Ok. 5/6 months ago I believe it was Bob M. That started a thread about what grill to buy.  Well I followed that thread with great interest. I was sitting on the fence about a smoker or a Kamado style cooker.  With info given here and with my own research I decided to purchase a Kamado Joe cooker.   I’ve not regretted the choice, I’ve enjoyed learning about cooking in this fashion.  I was always concerned about using charcoal to do all this fancy cooking but have found it is quit simple to adjust and control the heat of a Kamado style grill. 

So thank you all for your opinions and knowledge of grilling.

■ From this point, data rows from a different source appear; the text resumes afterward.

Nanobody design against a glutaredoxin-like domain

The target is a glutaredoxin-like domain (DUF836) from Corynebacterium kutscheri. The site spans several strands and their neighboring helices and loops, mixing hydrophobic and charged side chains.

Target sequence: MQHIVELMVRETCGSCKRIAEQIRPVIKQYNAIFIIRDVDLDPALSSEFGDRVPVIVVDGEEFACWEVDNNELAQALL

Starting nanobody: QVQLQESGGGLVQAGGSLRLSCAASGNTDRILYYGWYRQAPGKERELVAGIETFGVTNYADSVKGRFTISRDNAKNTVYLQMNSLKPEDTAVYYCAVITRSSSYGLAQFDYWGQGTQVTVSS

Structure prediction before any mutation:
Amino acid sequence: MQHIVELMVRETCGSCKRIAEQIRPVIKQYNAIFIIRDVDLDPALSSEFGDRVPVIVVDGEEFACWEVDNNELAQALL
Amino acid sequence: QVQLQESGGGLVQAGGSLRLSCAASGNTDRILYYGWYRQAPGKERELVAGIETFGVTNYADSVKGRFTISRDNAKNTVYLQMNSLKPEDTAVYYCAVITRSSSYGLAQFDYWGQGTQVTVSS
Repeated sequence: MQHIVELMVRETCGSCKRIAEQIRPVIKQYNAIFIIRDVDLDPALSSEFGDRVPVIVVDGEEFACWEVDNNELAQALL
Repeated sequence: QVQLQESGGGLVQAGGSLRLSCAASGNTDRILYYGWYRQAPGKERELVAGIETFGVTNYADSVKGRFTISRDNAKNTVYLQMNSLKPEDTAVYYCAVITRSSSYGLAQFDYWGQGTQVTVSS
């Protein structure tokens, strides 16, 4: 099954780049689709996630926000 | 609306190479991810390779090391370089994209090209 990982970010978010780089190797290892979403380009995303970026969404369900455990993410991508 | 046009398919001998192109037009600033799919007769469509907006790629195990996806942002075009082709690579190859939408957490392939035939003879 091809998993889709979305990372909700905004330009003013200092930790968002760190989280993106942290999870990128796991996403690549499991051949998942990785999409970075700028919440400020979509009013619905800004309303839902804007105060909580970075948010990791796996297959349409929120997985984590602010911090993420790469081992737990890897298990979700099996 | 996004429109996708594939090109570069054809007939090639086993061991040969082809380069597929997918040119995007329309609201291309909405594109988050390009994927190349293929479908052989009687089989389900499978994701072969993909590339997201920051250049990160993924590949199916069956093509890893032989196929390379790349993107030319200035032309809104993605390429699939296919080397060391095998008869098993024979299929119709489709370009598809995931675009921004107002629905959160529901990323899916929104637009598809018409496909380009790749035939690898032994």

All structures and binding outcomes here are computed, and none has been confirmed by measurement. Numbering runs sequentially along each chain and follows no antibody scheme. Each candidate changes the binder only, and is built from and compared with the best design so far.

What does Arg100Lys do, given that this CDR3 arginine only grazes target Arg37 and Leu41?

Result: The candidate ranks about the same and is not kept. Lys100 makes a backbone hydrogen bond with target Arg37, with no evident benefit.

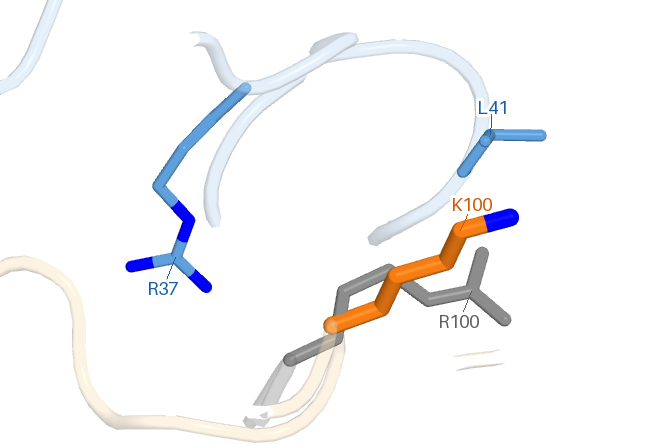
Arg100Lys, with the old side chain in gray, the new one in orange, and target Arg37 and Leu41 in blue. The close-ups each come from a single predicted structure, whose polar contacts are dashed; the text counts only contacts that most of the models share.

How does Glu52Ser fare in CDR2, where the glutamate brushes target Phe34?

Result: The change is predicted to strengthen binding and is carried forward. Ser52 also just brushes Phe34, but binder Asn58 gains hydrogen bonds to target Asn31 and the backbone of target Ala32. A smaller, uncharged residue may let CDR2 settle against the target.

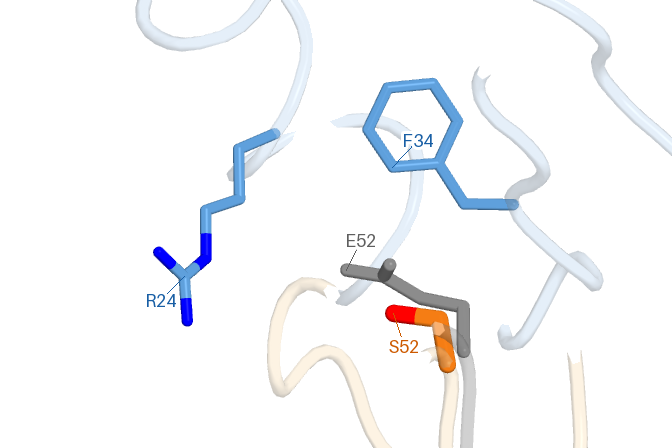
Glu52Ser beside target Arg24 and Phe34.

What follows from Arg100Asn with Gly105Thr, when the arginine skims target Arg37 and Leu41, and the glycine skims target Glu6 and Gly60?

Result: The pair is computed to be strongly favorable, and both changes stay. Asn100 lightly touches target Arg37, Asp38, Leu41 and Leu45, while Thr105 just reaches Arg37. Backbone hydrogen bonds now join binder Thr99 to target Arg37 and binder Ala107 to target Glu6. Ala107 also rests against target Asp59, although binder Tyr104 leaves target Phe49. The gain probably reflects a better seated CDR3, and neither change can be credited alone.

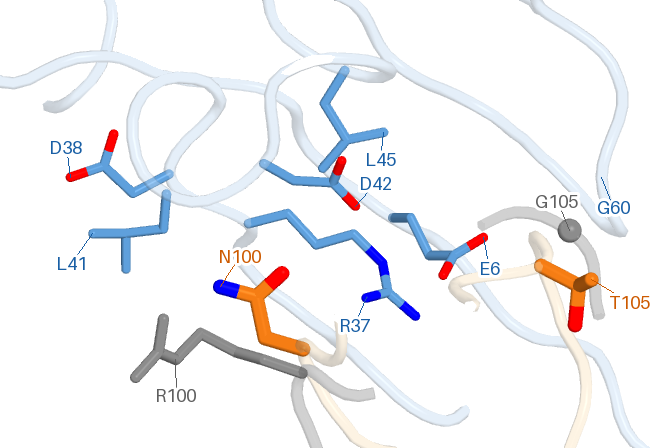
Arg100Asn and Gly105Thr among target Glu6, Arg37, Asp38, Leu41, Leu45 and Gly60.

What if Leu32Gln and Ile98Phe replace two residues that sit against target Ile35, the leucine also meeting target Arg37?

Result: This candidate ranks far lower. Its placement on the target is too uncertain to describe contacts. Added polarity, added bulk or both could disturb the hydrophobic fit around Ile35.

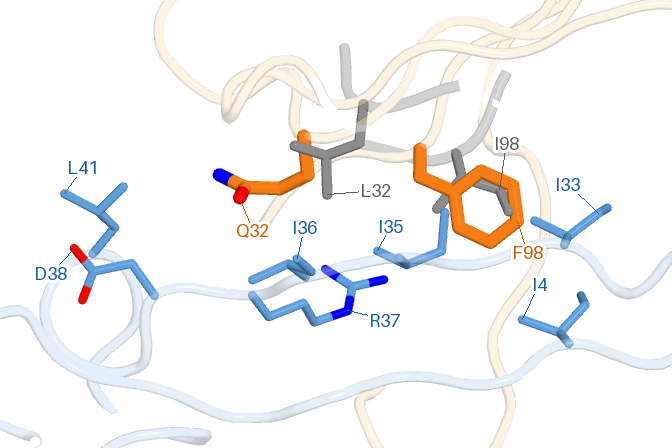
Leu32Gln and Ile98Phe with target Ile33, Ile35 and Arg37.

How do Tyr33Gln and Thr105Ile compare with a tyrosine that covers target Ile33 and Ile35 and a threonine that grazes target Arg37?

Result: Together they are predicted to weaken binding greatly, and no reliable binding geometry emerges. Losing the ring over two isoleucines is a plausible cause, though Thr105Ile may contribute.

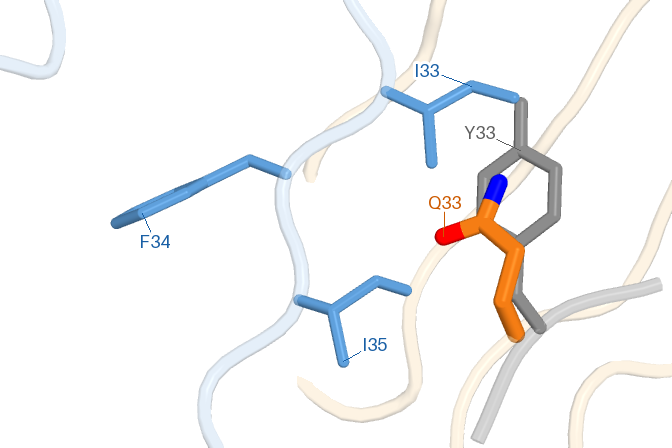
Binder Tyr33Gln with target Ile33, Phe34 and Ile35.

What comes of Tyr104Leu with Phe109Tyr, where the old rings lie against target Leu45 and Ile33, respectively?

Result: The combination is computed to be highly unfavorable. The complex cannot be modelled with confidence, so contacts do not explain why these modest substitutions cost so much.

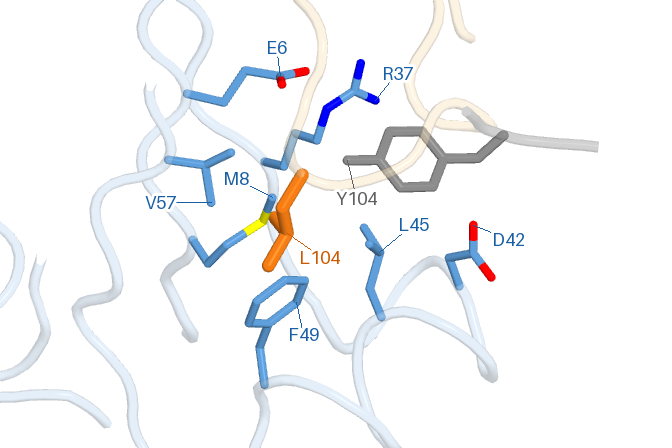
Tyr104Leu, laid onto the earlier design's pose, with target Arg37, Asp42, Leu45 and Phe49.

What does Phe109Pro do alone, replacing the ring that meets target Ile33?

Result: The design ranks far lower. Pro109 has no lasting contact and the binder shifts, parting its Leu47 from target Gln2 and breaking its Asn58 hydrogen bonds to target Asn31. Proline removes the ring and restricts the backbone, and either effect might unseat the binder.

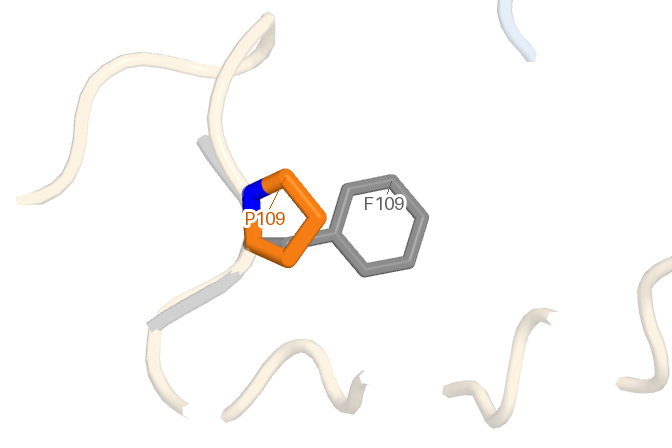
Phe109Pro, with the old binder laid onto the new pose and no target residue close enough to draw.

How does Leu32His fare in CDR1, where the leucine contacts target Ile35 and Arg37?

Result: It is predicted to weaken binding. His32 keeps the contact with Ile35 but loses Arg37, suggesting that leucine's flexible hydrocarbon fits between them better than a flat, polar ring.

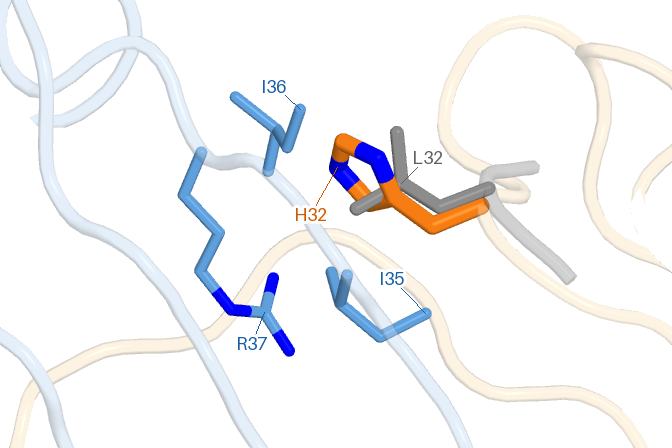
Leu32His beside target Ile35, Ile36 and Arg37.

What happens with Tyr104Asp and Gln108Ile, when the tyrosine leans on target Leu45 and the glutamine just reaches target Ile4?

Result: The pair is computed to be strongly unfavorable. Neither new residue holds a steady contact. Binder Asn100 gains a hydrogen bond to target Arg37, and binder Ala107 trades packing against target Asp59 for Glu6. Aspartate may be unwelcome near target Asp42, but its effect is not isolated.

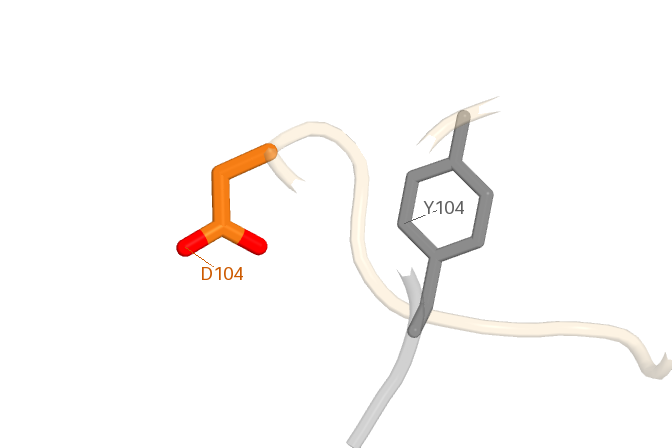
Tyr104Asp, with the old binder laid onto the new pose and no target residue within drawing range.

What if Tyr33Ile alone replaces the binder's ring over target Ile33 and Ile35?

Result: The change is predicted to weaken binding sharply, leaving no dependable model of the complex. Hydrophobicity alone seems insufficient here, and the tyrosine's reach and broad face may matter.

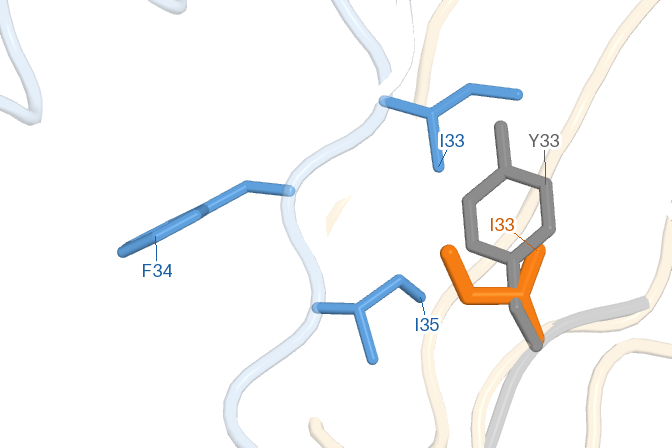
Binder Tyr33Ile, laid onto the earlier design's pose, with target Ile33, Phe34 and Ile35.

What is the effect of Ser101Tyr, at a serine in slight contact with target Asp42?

That all said, I have to agree that I’m recently more interested in cooking than I am in being in my shop    Costs are similar, for example you have to purchase all the accessories for the grill, and covers for the grill, and in my case I had a small kitchen in our lower level of our home that we never used except to store financial records and other items.  So I cleaned it out and remodeled the kitchen completely new ceiling new flooring new lighting new appliances and sanded down the cabinets and repainted.  I bought a mixer to make pizza dough and now I’m accumulating cookbooks like I did with Woodworkering. 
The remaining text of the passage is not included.